Ball made Heck using techniques similar to his earlier videos: locked-off shots of interior spaces, close-ups with strong color casts, white noise, and pixelated imagery. The short features Ball’s narration and a deliberately slow pacing across its 30-minute runtime. These elements were also present in the Bitesize Nightmares series, which adapted viewers’ submitted dreams into short film segments.

Connections to Bitesize Nightmares

The short is an extended version of the themes Ball explored on his YouTube channel. Bitesize Nightmares ran in earnest from 2017 to 2020 and presented viewer-submitted dreams as brief visual pieces that combined ambient sound and static camera compositions.

Where to watch

Heck is streaming on YouTube. Below is the direct video link.

Ball’s YouTube channel is available at Bitesize Nightmares.
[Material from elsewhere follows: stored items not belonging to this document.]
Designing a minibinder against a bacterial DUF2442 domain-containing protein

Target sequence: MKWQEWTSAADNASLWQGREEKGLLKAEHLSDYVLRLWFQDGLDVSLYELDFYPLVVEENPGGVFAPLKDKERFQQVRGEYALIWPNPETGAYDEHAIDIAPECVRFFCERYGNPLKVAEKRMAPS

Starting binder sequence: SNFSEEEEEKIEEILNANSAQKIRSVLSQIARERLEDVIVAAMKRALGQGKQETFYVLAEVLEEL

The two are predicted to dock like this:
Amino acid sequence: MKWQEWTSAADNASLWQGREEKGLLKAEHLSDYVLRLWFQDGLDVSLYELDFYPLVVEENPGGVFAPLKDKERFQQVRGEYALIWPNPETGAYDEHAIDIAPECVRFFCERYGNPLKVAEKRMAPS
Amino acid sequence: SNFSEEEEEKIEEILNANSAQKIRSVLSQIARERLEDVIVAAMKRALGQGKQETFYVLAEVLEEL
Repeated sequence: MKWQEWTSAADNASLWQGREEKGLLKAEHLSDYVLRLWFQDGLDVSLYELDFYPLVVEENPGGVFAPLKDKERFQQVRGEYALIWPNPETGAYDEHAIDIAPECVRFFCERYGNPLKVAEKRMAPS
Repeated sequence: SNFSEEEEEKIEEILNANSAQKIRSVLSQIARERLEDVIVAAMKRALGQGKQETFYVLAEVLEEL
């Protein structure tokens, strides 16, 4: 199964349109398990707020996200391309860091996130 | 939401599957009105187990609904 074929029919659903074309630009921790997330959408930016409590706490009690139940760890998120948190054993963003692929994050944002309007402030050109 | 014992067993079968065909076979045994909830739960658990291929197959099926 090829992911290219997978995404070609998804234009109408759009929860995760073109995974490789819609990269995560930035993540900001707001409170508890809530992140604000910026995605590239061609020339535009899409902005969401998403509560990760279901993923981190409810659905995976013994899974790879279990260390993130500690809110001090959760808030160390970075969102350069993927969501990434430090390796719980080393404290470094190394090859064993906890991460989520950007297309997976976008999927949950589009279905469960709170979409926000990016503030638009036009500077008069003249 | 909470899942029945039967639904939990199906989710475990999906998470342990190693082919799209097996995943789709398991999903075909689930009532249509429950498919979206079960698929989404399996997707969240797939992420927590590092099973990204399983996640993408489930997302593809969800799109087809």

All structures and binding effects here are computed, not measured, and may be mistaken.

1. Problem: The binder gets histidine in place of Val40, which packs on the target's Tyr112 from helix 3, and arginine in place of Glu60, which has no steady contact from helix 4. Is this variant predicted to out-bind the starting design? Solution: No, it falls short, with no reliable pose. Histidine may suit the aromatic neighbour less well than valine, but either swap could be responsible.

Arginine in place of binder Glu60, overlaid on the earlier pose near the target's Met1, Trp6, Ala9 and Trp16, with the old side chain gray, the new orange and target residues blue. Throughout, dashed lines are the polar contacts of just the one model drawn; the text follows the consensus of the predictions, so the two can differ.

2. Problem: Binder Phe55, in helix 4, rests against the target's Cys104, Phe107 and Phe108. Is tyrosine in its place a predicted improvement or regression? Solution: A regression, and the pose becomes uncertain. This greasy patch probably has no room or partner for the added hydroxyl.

Meanwhile, the feature Skinamarink (2023) can be rented through various services; one listing for rental availability is on JustWatch.

Credits and details

Title: Heck
Creator/Director: Kyle Edward Ball
Runtime: ~30 minutes
Related work: Skinamarink (feature film, 2023)
Source channel: Bitesize Nightmares (2017–2020)

Heck and Ball’s earlier shorts use specific visual and audio techniques to present short-form dream adaptations, and the short remains available on YouTube for anyone who wants to watch it.